When do enzymes change shape?

Answer 1

Upon substrate binding, which is a phenomenon called induced fit.
Active site forms a shape complementary to the substrate only after the substrate has been bound.
Substrate binding transiently changes the enzyme.

Question 2

What is the reaction rate?

Answer 2

Change in the concentration of a reactant or a product with time (M/s)

Question 3

What is initial velocity?

Answer 3

(V0).

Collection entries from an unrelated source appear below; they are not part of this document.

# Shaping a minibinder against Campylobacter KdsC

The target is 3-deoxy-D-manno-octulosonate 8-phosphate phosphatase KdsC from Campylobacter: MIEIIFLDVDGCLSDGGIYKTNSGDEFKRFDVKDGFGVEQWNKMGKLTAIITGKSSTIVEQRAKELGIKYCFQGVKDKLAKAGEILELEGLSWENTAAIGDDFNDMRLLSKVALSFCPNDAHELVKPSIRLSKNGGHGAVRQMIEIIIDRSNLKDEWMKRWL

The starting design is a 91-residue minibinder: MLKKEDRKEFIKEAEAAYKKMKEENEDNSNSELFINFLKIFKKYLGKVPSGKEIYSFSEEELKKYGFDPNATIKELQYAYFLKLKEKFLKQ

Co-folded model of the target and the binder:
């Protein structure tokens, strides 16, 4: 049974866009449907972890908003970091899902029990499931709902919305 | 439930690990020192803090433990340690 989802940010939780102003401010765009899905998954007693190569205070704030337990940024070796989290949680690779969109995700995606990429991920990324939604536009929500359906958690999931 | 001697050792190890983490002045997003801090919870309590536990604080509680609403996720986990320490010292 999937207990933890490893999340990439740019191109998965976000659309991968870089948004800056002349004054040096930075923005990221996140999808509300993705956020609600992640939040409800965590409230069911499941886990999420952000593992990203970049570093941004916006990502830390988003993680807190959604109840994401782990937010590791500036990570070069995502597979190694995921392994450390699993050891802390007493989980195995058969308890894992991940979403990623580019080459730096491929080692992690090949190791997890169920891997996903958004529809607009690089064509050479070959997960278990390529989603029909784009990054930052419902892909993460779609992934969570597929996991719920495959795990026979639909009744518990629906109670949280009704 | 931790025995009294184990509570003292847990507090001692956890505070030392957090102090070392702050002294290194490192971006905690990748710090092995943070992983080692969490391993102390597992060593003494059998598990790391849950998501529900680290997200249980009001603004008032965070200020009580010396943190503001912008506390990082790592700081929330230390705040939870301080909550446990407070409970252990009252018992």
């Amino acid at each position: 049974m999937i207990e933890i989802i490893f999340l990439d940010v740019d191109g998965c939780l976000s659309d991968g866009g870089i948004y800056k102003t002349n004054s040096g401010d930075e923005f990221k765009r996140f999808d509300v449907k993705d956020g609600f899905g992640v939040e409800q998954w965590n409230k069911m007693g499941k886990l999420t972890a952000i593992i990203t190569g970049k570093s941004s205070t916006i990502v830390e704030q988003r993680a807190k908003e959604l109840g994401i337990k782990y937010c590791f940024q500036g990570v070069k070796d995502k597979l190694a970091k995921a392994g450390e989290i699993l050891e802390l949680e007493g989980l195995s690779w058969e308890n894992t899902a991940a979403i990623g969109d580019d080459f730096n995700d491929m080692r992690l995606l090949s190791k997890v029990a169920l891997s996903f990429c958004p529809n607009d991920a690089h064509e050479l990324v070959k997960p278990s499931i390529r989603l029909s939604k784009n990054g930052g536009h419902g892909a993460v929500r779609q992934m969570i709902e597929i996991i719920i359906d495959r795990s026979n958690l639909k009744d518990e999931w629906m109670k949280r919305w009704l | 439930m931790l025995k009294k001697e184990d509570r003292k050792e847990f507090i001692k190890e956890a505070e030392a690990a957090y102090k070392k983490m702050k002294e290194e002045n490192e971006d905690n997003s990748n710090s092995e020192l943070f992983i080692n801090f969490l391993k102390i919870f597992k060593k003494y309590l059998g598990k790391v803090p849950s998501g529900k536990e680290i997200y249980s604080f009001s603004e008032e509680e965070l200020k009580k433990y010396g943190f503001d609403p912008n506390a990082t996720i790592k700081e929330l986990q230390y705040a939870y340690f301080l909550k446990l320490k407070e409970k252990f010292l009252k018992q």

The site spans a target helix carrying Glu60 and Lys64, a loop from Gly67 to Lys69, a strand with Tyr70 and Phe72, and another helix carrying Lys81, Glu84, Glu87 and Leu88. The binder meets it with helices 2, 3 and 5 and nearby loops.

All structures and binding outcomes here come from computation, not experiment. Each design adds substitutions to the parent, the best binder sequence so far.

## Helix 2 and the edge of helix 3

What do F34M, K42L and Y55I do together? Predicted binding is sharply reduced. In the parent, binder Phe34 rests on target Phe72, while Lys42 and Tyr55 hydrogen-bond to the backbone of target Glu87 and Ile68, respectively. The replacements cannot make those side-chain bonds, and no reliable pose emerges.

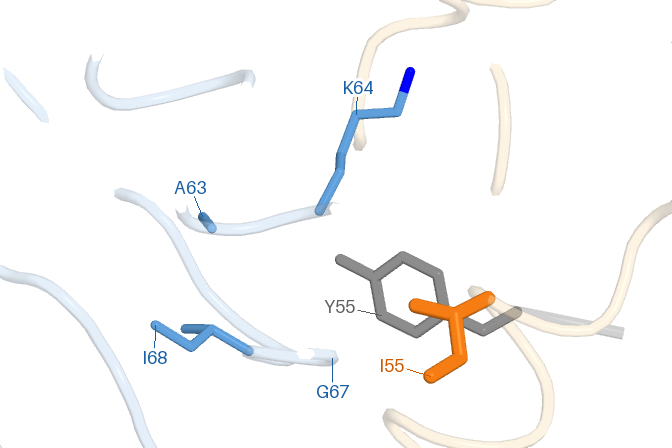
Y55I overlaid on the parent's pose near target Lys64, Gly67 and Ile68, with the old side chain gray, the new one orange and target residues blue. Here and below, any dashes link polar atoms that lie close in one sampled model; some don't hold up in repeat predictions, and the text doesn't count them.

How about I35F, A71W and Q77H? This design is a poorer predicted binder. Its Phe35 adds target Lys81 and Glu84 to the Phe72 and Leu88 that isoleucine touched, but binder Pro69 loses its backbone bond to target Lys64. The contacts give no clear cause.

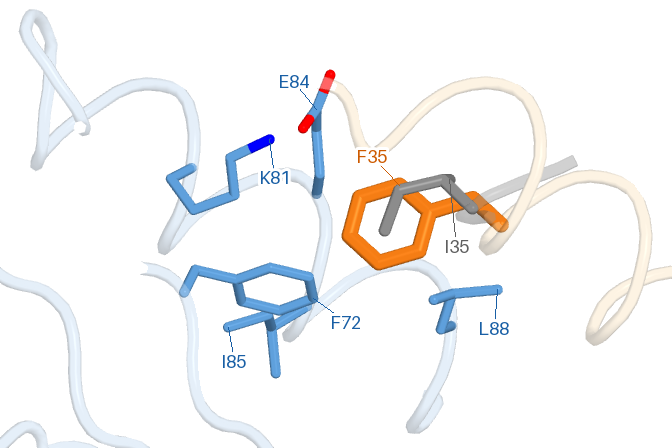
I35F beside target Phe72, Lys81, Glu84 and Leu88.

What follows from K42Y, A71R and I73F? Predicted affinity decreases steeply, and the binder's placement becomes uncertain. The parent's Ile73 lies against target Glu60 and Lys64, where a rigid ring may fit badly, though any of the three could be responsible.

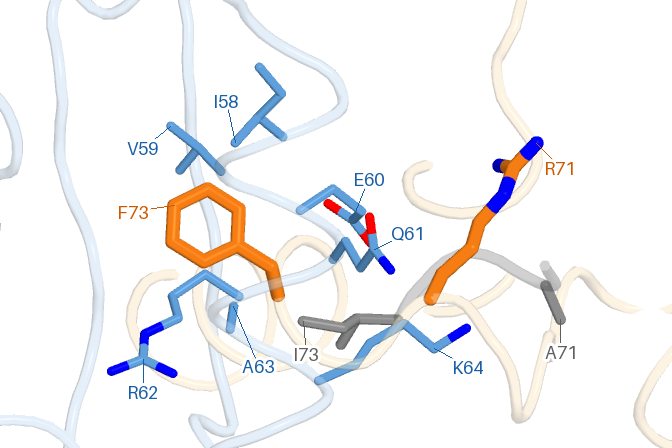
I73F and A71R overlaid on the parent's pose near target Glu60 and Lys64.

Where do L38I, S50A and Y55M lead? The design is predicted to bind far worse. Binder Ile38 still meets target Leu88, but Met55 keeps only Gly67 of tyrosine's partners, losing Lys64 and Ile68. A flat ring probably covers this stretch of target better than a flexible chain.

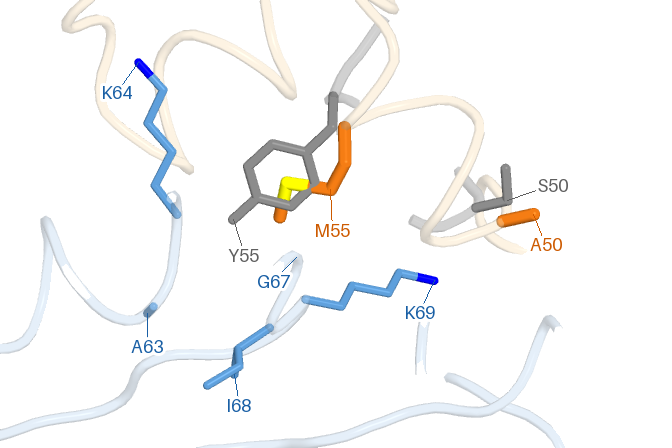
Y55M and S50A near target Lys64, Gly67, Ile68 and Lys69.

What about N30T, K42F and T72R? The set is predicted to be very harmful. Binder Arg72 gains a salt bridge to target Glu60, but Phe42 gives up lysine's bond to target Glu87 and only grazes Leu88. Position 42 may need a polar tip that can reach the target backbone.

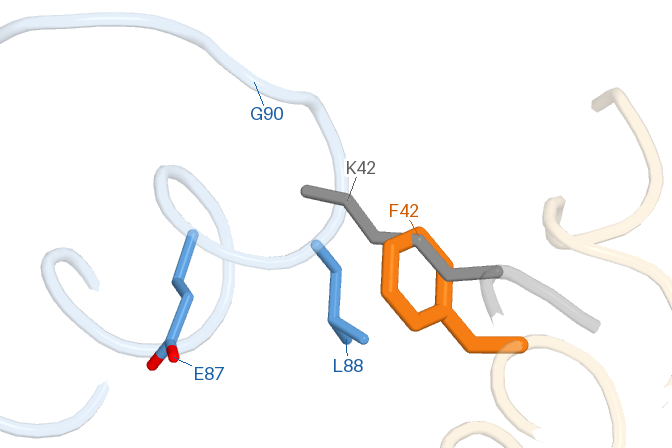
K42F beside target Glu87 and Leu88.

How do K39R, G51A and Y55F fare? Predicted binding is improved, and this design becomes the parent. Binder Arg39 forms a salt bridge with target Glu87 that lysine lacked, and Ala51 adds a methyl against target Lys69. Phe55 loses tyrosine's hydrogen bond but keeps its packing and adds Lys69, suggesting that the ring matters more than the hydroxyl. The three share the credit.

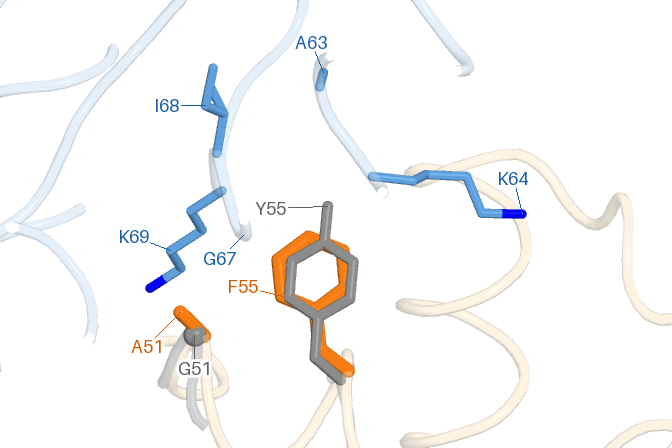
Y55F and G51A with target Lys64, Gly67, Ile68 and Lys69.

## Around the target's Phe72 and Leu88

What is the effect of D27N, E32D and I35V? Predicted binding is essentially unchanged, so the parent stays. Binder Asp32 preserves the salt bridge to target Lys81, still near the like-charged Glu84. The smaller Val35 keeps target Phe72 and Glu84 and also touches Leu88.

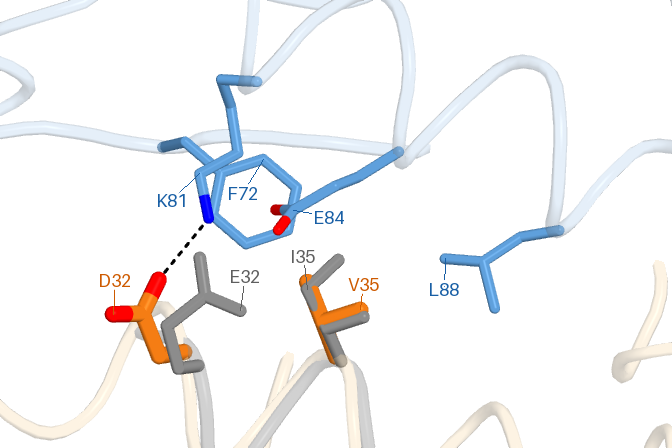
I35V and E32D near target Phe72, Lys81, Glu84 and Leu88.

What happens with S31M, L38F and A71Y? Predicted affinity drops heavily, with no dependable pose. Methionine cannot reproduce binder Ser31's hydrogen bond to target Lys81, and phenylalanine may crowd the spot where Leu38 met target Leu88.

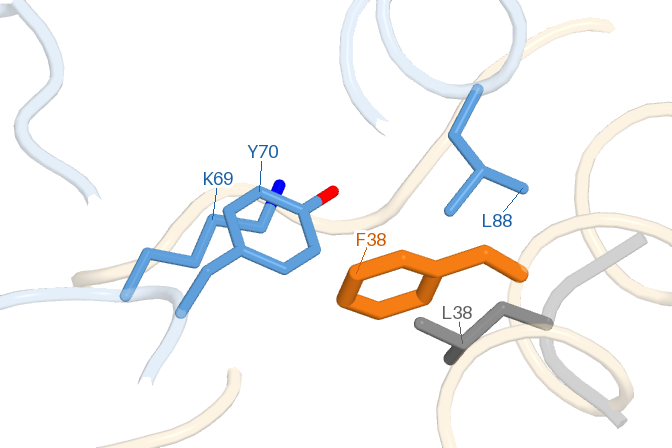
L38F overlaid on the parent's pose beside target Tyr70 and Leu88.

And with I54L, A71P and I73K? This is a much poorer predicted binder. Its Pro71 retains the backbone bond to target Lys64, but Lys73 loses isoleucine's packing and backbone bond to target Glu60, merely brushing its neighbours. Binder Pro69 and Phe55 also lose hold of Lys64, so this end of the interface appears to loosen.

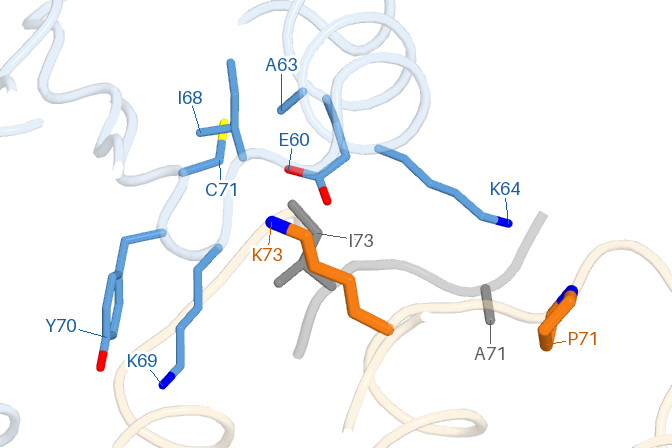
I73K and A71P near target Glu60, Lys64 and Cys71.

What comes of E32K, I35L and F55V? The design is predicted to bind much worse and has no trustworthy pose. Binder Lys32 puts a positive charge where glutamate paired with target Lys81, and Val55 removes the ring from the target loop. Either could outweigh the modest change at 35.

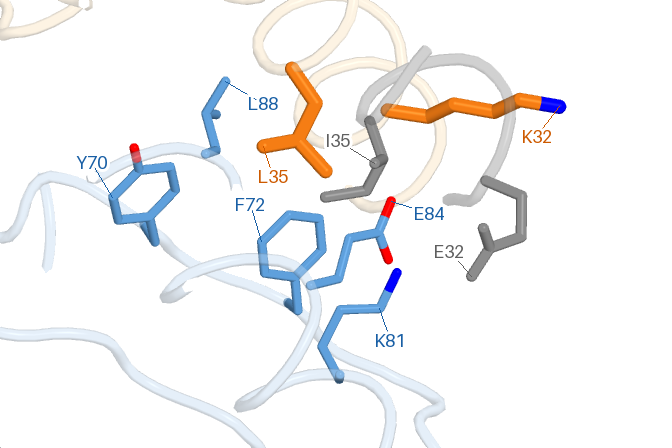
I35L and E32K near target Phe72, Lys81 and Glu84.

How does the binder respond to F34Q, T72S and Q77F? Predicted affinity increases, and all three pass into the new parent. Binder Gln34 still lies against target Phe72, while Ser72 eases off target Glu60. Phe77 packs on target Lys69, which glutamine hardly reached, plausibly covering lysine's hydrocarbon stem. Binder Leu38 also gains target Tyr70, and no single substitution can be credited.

Determined by measuring product formation as a function of time and then determining the velocity soon after the reaction has started.

Question 4

What is the velocity of the reaction?

Answer 4

Enzymatic reaction reached the maximum velocity Vmax when the enzyme is saturated with substrate.
Vmax (maximal velocity) varies with the amount of enzyme used in the reaction.

Question 5

What are the 3 parameters to characterize kinetics of enzyme-catalyzed reaction?

Answer 5

Vmax, maximum velocity.
Kcat, turnover number,
Km, the Michaelis constant.

Question 6

When is Vmax reached?

Answer 6

When the enzyme is saturated with substrate.
Vmax depends on the amount of enzyme.

Question 7

What is the Kcat equation?

Answer 7

Kcat = Vmax / [Enzyme]

Question 8

What is Kcat?

Answer 8

A turnover number.
A constant for an enzyme under given condition.
It is a number of substrate molecules converted to product on a single enzyme molecule per second.

Question 9

Who were Leonor Michaelis and Maud Menten?

Answer 9

Derived an equation to describe the initial reaction velocity as a function of substrate concentration.
V0 = Vmax ([S] / ([S] + KM))

Question 10

What is Km?

Answer 10

A constant for the enzyme (Michaelis constant).
Substrate concentration required to get Vmax / 2.
A measure of enzyme’s affinity for its substrate.
Inversely related to affinity (the higher Km, the lower affinity of the enzyme to its substrate; the lower Km, the higher affinity)

Question 11

What is the Lineweaver-Burk Plot and what does it show?

Answer 11

Linearized, double-reciprocal.
Km is a negative reciprocal of the x-intercept.
Vmax is an inverse of the Y intercept.

Question 12

Do Km values for enzymes vary?

Answer 12

Yes, widely.
Km value is about equal the substrate concentration of the enzyme in vivo.

Question 13

How do cells control enzymes?

Answer 13

1. Allosteric regulation (binding of non-substrate molecule).
2. Covalent modification.
3. Access to substrate.
4. Control of enzyme synthesis/breakdown.
   Combinations of methods can be used.

Question 14

What are allosteric regulators?

Answer 14

Allosteric effectors or modulators are generally small chemicals.
Allosteric effectors can be positive (improve enzymatic catalysis) or negative (reduce enzymatic catalysis).
The kinetics of allosteric regulators differ from Michaelis-Menten kinetics.
The reaction velocity of allosteric enzymes displays a sigmoidal relationship to substrate concentration.